A good programmer will try and improve code the code incrementally, and won't bother trying to sell anything.
It's rarely that extreme a difference in time, but even if it were, what you are really talking about isn't the whole story, except in truly throw away code (almost never happens). It's more likely to be something like:
1 week today to do it properly, a couple of hours a month from now to tweak it, a couple of more hours 6 months later to add a new tested feature,
vs,
1 hour today to hack it in, 3 hours on friday to rework it, 1/2 a day next week to debug a problem, and hour the next day to fix your fix ... plus the entire following day when that didn't work properly
Followed by 1 day to do a "proper rewrite" in a month, to add the tweak that should have been easy but breaks some of your assumptions plus 2 days to debug why something doesn't work properly anymore interacting with another subsystem.

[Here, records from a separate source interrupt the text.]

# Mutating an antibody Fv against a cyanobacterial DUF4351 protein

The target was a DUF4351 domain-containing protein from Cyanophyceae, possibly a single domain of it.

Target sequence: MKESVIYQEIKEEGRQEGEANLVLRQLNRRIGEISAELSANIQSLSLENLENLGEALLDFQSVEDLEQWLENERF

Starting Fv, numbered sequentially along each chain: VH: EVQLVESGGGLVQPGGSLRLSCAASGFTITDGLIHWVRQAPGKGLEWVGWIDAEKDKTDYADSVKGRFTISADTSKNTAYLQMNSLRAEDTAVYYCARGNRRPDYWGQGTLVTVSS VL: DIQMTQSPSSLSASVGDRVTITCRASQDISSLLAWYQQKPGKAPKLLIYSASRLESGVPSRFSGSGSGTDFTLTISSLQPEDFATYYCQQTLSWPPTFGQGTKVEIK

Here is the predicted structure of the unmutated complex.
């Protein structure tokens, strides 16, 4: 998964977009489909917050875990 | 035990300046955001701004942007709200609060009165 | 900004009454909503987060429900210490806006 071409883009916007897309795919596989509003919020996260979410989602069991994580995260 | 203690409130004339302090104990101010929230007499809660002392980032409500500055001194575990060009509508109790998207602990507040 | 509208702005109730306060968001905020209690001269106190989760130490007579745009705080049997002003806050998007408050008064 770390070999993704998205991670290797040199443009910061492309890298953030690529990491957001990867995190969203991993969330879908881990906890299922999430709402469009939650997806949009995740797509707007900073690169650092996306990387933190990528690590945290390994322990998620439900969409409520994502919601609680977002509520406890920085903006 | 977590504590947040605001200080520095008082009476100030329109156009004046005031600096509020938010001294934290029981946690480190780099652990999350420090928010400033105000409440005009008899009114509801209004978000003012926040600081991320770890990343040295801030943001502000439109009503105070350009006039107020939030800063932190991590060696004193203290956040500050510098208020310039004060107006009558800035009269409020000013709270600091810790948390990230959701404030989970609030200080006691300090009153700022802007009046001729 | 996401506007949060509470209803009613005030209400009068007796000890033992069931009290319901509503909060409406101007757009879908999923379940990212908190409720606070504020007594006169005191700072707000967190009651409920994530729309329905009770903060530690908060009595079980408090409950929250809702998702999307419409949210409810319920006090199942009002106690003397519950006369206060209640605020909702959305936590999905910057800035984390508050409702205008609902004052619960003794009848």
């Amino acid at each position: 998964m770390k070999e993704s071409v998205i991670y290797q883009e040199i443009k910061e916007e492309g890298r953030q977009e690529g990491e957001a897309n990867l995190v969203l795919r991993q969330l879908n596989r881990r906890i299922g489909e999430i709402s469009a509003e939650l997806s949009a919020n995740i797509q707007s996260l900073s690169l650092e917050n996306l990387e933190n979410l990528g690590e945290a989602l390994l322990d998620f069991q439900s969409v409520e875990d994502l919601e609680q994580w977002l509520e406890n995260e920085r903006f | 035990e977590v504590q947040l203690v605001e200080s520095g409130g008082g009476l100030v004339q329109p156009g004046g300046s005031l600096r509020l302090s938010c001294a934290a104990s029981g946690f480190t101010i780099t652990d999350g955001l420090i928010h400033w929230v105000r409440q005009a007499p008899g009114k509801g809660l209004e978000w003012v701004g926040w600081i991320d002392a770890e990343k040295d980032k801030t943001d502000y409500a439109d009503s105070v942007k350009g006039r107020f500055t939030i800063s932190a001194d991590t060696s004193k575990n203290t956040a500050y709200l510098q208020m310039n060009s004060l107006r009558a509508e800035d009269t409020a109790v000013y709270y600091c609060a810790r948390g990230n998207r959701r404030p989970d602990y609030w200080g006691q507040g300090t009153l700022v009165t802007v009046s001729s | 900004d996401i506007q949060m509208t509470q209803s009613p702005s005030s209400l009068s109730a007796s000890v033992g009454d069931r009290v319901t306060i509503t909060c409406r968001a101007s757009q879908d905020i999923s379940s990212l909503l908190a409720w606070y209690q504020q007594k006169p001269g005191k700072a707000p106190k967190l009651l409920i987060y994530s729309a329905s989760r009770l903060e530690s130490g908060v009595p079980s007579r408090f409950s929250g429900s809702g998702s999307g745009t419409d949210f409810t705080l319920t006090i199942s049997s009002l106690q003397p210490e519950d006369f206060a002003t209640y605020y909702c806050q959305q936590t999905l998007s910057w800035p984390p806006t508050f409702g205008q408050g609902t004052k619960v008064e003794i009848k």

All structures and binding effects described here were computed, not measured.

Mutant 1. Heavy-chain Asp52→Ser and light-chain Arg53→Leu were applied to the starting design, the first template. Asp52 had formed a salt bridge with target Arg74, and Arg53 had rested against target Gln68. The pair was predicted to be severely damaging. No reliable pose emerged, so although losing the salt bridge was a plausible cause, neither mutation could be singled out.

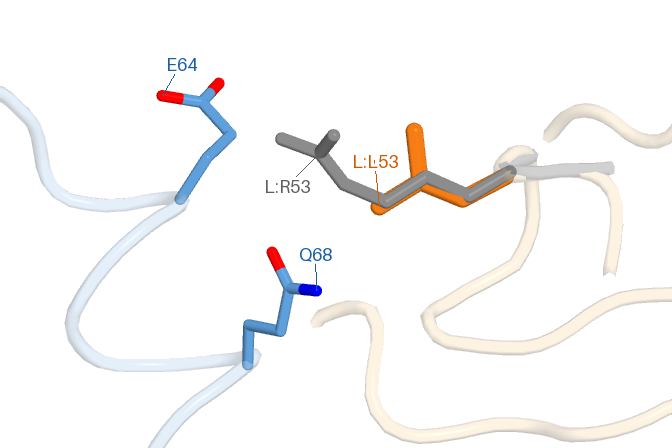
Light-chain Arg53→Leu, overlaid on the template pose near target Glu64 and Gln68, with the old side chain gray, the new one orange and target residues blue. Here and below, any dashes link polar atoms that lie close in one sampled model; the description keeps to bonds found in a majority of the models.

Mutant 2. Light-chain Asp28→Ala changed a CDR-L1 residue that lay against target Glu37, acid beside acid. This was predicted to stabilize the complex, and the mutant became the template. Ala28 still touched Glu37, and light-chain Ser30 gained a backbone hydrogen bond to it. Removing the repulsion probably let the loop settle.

Followed by someone else spending most of a week debugging a subtle bug you introduced by stepping on some state "nobody was using anyway"
Followed by 6months later when the new feature is needed someone looking at all this and throwing up their hands because they can't understand what it's doing. At which point they say... "screw it, I can re-write this in a couple of hours".
Lather, rinse, repeat.
Most of the time, the "fast way" is pretty reliably going to cost you more time. Just not more time today.

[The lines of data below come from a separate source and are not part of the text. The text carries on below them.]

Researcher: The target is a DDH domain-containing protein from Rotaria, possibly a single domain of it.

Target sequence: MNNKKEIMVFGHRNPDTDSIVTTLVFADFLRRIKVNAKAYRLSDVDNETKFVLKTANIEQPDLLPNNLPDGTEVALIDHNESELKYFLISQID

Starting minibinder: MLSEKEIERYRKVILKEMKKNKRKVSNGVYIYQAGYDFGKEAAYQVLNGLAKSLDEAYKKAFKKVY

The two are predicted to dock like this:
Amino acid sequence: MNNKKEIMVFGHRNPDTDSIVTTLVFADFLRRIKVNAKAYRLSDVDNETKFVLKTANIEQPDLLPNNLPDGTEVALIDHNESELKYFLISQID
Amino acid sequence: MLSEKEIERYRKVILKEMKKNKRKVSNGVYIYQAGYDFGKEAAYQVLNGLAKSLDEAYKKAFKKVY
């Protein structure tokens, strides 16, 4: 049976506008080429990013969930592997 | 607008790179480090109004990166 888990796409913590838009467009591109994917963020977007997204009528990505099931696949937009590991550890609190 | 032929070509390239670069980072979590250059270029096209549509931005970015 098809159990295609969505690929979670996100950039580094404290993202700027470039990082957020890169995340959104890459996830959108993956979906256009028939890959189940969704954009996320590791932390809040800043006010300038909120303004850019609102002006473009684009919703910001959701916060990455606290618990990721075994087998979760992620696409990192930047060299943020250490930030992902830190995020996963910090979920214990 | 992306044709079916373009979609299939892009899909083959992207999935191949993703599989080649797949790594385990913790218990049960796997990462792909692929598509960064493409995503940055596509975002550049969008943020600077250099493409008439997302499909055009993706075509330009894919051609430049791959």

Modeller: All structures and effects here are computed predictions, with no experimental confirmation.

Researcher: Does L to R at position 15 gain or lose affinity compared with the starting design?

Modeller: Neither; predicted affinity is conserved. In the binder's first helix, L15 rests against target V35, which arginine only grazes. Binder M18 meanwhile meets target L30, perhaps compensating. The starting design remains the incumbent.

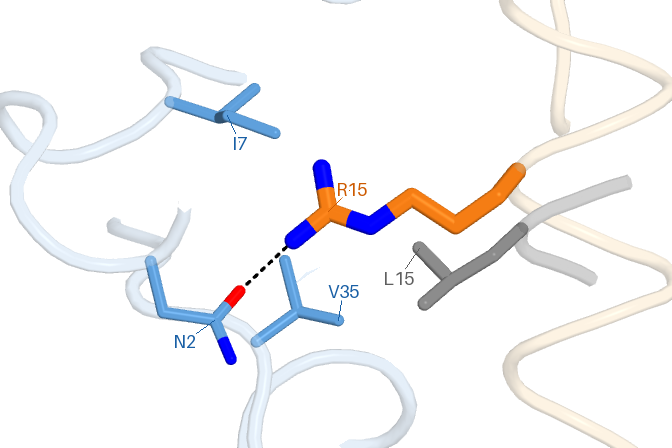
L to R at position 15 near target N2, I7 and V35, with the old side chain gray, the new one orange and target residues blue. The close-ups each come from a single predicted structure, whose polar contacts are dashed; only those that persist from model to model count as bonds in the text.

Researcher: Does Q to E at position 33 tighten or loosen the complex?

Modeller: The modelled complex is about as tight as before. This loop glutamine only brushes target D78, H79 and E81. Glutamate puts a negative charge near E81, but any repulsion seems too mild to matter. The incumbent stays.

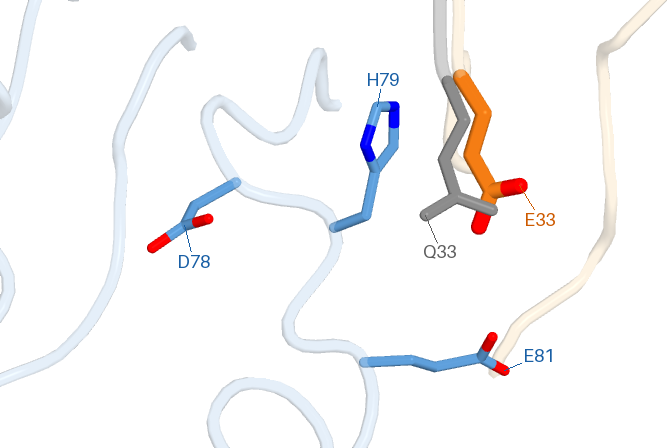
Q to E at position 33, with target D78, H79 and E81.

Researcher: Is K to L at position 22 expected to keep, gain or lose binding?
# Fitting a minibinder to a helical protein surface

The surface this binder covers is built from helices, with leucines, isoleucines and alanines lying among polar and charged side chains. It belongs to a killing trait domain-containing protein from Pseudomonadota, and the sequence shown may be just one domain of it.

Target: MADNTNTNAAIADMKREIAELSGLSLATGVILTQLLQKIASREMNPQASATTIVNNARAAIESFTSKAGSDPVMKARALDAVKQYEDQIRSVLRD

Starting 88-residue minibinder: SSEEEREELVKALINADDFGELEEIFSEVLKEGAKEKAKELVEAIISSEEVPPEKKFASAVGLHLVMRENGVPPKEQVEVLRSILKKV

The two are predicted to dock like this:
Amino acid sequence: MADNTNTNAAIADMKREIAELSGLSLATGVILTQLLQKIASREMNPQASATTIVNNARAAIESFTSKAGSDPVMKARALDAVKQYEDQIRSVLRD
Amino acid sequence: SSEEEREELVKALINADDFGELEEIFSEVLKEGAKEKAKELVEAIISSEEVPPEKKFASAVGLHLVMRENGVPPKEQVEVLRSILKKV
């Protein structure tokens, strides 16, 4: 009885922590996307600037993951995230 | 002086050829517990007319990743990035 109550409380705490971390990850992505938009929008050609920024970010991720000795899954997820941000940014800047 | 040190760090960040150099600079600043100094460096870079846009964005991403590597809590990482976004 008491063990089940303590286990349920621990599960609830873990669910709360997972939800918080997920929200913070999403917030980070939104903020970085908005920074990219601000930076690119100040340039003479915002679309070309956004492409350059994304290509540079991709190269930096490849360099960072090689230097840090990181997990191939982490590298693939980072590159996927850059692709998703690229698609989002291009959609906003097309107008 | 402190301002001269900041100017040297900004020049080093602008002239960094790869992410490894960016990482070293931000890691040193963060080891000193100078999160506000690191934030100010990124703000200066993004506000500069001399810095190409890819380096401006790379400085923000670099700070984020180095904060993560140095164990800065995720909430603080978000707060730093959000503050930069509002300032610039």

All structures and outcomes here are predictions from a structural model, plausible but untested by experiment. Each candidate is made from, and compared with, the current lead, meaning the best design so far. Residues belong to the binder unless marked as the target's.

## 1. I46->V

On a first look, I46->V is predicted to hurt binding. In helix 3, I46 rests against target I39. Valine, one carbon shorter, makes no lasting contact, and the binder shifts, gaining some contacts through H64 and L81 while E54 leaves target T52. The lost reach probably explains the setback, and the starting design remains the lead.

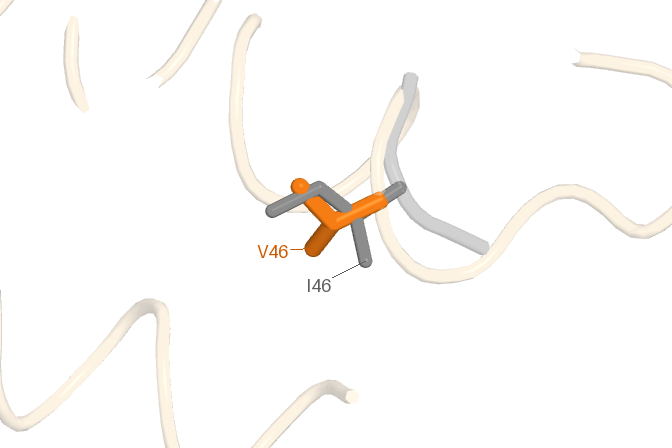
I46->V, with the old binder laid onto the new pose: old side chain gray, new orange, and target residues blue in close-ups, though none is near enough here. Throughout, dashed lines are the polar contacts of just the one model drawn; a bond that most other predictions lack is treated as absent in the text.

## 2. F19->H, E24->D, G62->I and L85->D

> I think that quality is something you can't 'bolt on' later. It has to be built in, top to bottom, throughout your organization, code base, and personal skills.
I agree with all of your points and just wanted to add one more thing that doesn't seem to be addressed much. The author mentioned technical debt didn't have an "interest rate", but it absolutely does. As soon as you start to add debt to a particular part of the code base, it must be paid back immediately the next time you or someone else has to work on that same section. This may genuinely not matter for a one-off script, but if it's code that will ever be worked on again it can start a snowball effect that causes the interest to compound and usually manifests itself as code that's buggy, unstable, and hard to work on.
What do you think of this extension of your analogy:
Financial debt has an interest rate, but you take it out because you believe the return on the proceeds raised adds more value than the cost.
Technical debt is meant to (ideally) be the same. As long as it's outstanding and compounding, it should be because your return on business value will be lower if you "pay it back", then if you do not and spend time/resources elsewhere.
if your discount rate is 30%+ per annum, this makes for some counter-intuitive conclusions about when it's smart or not to "finance" with technical debt.
It strikes me as a little absurd to say that taking shortcuts is always a bad idea. Let's look at a few shortcuts you might take.
Allow the page to break if the user's browser does not support websockets
If you know that 95% of your target audience uses modern browsers this seems like a reasonable compromise.
Don't write enough unit tests
Maybe you're using a library that is difficult to mock. Maybe most of your logic is happening at the db layer. Eventually you may want to thoroughly test this piece of code, but it's a ton of work to mock a database in a meaningful way.
Write a monolithic service instead of a modular one
While it's bad to let a single service grow too large, when you're starting out, it can be helpful to write it all out, and _then_ see how it can be broken apart. (It's often hard to foresee everything at the design stage.)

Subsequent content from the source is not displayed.